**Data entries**
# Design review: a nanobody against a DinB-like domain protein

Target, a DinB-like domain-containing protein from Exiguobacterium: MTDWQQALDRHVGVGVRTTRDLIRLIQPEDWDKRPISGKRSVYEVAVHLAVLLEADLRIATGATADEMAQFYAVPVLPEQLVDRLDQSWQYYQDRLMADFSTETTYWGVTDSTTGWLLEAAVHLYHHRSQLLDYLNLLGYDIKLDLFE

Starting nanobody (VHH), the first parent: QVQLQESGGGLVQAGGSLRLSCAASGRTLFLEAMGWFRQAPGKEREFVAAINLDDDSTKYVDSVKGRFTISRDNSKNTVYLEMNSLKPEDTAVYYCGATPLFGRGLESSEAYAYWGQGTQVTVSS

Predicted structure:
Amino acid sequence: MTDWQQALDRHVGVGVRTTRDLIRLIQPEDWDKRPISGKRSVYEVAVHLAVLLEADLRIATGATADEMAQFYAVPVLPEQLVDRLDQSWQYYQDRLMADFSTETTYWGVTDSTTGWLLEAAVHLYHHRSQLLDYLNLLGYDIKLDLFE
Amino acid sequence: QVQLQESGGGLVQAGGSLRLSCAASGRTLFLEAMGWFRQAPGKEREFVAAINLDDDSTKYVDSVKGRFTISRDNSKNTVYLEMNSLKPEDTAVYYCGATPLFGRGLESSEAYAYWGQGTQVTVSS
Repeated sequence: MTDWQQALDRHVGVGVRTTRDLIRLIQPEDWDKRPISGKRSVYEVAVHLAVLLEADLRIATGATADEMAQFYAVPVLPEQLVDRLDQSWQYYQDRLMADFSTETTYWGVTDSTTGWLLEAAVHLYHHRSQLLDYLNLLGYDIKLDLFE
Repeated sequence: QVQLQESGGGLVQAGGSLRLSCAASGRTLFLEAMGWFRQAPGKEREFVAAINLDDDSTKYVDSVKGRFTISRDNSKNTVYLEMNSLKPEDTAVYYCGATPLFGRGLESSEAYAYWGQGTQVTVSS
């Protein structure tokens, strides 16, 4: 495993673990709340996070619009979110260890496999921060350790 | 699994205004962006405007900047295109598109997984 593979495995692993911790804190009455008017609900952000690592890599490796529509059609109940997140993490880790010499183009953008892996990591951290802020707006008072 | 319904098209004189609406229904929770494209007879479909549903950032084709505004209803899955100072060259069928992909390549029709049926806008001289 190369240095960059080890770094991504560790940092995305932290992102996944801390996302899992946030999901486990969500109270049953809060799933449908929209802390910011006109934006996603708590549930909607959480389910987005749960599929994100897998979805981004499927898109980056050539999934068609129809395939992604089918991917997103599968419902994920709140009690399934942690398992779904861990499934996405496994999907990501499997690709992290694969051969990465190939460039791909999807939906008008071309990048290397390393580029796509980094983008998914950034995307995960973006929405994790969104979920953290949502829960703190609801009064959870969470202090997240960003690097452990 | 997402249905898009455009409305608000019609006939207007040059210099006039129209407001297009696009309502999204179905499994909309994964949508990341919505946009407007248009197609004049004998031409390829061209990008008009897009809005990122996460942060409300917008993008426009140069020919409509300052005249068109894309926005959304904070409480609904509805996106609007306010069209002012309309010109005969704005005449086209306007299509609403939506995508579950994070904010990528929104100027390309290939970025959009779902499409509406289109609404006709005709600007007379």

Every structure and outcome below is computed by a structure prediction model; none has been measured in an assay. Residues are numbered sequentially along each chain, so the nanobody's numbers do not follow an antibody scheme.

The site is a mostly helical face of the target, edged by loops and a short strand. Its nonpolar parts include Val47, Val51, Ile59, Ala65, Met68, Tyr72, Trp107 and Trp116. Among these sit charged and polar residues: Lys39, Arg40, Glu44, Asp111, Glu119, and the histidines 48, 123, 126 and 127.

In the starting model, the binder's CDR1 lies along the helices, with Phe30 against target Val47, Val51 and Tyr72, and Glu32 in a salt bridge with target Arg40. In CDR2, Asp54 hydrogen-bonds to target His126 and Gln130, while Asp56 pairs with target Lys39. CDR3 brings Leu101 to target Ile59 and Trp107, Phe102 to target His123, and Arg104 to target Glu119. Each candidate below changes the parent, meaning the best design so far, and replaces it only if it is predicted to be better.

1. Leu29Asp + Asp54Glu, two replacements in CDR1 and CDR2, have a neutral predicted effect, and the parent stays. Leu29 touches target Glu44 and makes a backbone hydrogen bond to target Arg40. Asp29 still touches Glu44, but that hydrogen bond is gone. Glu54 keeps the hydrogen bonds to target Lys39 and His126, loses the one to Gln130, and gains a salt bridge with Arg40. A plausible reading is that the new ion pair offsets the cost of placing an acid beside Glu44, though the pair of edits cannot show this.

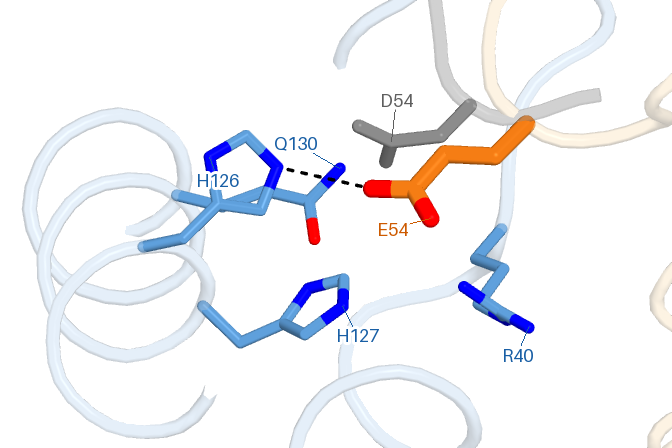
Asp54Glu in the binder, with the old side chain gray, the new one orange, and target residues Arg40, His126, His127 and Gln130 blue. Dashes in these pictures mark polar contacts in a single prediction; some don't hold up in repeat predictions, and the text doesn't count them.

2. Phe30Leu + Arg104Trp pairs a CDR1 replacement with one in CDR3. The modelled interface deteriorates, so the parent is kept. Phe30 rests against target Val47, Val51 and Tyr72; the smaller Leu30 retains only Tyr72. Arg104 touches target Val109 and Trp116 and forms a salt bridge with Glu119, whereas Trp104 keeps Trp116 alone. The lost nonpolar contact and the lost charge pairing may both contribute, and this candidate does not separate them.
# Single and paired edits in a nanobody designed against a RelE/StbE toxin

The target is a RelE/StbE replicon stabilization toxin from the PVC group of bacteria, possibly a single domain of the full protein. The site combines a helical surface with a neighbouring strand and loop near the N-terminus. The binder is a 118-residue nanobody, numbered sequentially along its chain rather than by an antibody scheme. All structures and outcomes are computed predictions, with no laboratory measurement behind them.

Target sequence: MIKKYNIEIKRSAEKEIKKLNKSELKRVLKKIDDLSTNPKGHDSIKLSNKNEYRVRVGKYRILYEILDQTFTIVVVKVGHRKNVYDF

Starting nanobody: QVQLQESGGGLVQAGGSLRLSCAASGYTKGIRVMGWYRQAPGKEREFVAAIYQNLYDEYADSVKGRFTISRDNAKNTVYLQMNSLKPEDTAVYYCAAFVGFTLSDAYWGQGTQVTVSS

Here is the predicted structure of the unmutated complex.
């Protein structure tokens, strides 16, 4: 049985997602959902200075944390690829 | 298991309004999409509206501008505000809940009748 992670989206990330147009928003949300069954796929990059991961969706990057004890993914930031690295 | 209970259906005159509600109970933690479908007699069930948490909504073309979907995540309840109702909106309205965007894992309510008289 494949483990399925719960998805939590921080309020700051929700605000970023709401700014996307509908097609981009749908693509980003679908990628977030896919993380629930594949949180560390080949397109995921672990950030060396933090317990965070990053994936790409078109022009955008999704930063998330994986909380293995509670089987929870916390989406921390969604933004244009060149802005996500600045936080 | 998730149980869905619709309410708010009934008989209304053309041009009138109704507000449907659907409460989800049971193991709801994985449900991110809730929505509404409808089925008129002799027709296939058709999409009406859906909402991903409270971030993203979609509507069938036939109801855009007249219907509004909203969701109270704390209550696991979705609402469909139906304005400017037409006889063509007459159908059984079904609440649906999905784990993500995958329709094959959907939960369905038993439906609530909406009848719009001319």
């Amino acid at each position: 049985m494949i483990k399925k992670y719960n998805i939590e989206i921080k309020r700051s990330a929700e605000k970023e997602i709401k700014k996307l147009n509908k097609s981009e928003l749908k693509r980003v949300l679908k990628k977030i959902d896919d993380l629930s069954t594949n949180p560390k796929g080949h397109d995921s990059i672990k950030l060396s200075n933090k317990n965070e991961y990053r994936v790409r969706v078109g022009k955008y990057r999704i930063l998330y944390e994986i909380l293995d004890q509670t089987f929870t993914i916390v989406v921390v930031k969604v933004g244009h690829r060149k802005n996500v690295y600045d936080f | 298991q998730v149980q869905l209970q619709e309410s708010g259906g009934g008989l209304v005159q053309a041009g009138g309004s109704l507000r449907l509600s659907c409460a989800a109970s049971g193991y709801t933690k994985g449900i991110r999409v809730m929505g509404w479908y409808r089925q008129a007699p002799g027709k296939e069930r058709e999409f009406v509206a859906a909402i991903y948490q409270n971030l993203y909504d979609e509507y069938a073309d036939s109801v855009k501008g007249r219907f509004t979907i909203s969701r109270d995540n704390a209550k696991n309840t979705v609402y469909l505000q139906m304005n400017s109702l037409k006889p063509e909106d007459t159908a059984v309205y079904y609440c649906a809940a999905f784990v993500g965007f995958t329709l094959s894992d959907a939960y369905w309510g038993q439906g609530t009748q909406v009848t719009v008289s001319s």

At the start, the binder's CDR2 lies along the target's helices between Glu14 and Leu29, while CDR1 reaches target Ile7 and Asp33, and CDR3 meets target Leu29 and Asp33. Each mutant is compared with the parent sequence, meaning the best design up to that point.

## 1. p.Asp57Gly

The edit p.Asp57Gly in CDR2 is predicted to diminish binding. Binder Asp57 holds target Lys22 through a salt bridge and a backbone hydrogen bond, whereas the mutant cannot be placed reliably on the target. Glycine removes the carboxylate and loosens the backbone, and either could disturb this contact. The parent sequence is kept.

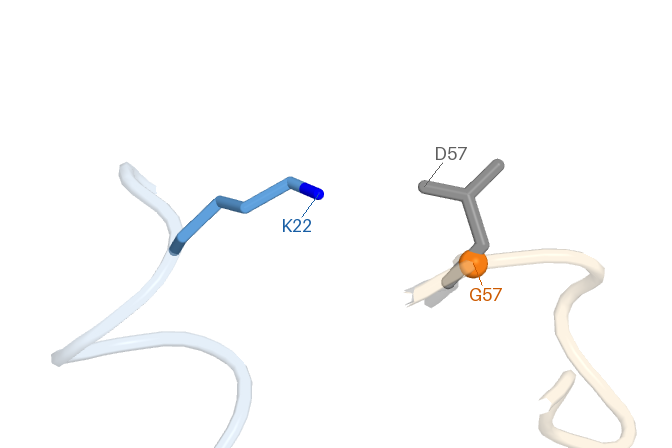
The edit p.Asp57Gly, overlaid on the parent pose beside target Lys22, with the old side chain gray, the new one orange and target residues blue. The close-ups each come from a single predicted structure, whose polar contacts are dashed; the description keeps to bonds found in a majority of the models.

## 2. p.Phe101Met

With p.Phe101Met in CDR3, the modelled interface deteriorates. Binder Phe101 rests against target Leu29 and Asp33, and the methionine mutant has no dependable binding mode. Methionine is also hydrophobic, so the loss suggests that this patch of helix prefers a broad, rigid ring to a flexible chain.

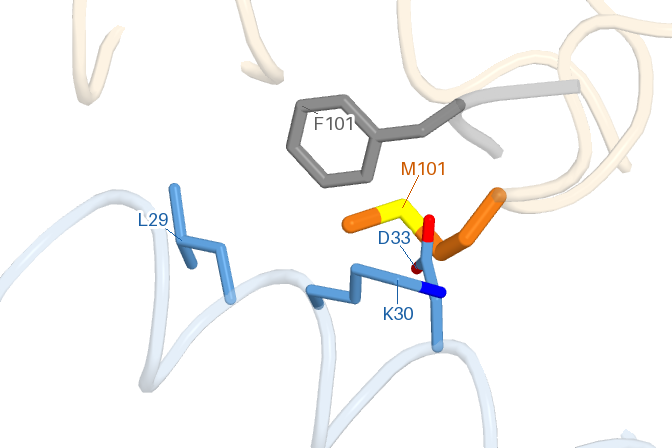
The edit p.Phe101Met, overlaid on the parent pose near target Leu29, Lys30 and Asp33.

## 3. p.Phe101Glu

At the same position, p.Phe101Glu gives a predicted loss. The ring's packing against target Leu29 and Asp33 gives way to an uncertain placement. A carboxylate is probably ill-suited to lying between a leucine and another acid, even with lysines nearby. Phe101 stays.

**BRIEF**
Only lines containing the string "like" are needed. Pull each of them out of the records above.

**FINAL ANSWER**
# Design review: a nanobody against a DinB-like domain protein
Target, a DinB-like domain-containing protein from Exiguobacterium: MTDWQQALDRHVGVGVRTTRDLIRLIQPEDWDKRPISGKRSVYEVAVHLAVLLEADLRIATGATADEMAQFYAVPVLPEQLVDRLDQSWQYYQDRLMADFSTETTYWGVTDSTTGWLLEAAVHLYHHRSQLLDYLNLLGYDIKLDLFE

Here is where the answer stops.